◆ EXERCISE AIM ◆
Give again, word for word, every line in the entries below from the line with "Researcher: Is A55Y, in" up to and including the line with "The surface that", and no other line.

◆ Stored items ◆
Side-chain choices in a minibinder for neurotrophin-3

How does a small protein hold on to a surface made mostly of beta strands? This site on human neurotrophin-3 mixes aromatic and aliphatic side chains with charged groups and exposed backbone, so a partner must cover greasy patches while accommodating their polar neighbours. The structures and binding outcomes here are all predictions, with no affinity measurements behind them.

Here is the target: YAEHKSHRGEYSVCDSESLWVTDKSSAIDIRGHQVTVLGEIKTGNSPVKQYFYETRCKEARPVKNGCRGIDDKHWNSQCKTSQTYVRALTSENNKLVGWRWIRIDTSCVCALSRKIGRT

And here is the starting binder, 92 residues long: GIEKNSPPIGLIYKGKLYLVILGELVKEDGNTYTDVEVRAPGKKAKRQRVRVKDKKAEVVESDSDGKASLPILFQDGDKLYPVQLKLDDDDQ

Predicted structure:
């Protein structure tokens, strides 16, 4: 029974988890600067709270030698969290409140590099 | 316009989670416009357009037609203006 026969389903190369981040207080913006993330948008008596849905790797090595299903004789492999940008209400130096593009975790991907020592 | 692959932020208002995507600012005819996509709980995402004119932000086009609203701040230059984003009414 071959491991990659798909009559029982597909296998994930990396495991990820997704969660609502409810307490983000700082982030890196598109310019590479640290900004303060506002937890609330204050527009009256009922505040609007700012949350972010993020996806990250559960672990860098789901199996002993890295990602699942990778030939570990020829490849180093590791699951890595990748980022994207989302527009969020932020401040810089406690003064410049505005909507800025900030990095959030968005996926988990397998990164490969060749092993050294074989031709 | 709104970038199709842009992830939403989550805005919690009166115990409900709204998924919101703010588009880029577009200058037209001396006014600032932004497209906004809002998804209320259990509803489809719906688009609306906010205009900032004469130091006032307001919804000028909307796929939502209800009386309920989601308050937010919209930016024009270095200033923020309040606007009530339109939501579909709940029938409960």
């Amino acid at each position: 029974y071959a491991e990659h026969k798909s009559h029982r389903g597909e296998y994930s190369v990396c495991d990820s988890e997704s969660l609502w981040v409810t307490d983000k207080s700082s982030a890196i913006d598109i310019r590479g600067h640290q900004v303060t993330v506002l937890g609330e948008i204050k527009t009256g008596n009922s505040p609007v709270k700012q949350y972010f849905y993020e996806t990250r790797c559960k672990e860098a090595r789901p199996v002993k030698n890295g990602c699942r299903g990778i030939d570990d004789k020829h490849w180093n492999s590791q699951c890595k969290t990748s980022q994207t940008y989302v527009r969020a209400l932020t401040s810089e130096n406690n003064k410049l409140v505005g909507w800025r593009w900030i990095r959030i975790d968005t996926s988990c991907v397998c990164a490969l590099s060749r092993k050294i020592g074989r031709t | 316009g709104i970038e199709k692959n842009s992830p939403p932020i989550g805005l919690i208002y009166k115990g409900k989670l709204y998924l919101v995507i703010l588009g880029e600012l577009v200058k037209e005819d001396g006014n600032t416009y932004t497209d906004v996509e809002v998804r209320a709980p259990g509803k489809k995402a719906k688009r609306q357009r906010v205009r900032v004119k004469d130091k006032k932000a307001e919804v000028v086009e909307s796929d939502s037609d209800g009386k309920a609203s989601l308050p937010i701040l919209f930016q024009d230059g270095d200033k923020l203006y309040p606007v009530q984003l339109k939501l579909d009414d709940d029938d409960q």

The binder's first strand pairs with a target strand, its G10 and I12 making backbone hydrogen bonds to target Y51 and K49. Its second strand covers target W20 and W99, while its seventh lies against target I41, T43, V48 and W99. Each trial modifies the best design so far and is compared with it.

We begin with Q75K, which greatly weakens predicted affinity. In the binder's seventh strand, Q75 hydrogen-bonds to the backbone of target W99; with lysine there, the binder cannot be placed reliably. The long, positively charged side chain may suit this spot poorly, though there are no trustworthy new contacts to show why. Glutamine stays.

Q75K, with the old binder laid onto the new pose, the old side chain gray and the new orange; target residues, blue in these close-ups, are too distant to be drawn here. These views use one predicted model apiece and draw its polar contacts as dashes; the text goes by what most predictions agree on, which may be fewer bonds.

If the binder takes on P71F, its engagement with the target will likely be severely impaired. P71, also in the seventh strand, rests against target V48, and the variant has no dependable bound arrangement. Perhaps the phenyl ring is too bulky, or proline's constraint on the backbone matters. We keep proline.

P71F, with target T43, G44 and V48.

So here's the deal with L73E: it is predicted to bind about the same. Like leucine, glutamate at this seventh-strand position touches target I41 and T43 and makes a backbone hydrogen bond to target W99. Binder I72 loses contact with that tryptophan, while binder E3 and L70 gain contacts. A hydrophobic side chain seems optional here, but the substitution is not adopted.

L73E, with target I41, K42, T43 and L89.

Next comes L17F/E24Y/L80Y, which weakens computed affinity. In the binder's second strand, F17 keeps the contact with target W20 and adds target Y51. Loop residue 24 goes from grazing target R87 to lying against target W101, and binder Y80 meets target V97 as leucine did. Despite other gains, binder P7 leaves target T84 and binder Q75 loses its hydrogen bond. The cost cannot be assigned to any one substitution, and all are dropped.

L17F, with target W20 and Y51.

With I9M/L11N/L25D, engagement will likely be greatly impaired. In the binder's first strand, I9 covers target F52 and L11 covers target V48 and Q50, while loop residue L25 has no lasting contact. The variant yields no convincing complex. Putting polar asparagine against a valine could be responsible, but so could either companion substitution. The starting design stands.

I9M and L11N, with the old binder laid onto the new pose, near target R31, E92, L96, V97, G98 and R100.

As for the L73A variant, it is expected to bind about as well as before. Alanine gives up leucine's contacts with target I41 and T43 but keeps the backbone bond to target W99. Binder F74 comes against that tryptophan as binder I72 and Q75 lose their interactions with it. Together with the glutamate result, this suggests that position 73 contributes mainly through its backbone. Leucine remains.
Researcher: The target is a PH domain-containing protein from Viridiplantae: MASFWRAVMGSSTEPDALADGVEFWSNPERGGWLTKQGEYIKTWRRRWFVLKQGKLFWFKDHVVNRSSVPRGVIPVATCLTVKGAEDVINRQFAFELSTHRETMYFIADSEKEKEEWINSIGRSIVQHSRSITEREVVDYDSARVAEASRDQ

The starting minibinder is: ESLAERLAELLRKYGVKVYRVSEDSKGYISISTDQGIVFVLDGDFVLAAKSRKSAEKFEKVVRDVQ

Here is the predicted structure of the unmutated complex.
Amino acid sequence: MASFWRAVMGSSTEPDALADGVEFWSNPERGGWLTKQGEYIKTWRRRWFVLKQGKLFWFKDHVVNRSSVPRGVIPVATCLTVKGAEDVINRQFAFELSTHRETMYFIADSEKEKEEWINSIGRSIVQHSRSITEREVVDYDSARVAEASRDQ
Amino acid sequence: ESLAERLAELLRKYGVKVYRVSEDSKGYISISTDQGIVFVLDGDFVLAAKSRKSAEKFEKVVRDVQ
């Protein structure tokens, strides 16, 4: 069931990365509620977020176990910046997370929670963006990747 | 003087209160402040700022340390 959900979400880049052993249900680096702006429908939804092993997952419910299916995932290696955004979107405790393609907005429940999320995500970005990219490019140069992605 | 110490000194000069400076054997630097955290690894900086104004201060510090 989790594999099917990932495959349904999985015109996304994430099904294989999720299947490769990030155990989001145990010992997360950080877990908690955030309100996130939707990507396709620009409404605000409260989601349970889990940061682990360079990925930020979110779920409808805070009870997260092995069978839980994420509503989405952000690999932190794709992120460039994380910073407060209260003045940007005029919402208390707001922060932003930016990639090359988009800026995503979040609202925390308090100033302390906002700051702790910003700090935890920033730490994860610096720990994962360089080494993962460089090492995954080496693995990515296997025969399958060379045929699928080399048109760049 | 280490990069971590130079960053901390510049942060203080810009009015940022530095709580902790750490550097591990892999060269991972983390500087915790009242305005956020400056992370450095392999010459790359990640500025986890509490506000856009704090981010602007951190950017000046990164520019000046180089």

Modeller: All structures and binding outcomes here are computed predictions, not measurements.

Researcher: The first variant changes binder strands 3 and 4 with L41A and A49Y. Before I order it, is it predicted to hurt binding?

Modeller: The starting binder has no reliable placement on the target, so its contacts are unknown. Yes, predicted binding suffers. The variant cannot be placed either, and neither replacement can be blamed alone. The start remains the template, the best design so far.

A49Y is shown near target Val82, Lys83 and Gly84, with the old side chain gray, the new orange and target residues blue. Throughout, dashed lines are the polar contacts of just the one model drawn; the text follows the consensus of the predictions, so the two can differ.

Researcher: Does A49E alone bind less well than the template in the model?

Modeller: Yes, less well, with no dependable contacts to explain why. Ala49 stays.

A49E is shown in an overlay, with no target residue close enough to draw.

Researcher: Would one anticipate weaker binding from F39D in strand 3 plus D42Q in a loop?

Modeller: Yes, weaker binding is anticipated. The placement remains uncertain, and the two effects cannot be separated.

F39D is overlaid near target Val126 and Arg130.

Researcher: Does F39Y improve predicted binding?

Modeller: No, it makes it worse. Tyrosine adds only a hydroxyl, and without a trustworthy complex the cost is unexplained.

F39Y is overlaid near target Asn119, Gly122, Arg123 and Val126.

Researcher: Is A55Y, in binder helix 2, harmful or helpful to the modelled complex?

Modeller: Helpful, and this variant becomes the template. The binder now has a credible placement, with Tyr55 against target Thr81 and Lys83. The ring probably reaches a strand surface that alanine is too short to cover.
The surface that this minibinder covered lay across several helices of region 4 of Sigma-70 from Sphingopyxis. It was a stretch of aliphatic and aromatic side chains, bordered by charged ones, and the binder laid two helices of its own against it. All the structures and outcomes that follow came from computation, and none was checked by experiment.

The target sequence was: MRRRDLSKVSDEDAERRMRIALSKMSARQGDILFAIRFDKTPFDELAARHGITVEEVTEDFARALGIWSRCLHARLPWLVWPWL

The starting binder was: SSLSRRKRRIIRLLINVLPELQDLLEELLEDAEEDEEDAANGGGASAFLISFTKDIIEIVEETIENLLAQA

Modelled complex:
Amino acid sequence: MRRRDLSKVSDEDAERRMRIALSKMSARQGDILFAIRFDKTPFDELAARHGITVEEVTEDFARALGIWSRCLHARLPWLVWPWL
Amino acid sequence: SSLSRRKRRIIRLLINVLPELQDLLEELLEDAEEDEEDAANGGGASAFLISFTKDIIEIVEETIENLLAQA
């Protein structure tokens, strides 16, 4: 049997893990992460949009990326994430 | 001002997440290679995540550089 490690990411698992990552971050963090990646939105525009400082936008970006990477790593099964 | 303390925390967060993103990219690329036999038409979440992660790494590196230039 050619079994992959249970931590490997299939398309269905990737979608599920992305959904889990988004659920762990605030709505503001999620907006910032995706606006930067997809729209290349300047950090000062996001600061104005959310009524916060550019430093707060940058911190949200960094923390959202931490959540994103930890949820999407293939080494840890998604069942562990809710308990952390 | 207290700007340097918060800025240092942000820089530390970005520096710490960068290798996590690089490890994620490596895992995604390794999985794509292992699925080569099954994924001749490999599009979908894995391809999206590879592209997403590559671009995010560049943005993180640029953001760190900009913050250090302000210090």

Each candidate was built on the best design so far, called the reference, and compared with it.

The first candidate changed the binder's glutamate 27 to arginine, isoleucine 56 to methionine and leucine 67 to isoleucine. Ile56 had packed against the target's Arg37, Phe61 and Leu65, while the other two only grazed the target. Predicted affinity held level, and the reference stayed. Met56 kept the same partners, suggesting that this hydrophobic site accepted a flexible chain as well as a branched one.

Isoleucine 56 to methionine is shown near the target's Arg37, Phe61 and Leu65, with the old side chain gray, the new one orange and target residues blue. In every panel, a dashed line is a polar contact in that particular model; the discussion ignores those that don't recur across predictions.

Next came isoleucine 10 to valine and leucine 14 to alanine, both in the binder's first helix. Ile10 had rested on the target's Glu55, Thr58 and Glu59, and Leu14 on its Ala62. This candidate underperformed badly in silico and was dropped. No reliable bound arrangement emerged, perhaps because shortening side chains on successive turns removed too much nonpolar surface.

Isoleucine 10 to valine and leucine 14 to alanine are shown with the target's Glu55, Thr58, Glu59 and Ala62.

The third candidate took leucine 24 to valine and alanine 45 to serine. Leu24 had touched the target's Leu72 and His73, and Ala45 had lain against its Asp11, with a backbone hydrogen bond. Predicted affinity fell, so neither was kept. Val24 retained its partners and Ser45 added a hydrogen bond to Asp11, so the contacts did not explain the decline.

◆ TASK SOLUTION ◆
Researcher: Is A55Y, in binder helix 2, harmful or helpful to the modelled complex?

Modeller: Helpful, and this variant becomes the template. The binder now has a credible placement, with Tyr55 against target Thr81 and Lys83. The ring probably reaches a strand surface that alanine is too short to cover.
The surface that this minibinder covered lay across several helices of region 4 of Sigma-70 from Sphingopyxis. It was a stretch of aliphatic and aromatic side chains, bordered by charged ones, and the binder laid two helices of its own against it. All the structures and outcomes that follow came from computation, and none was checked by experiment.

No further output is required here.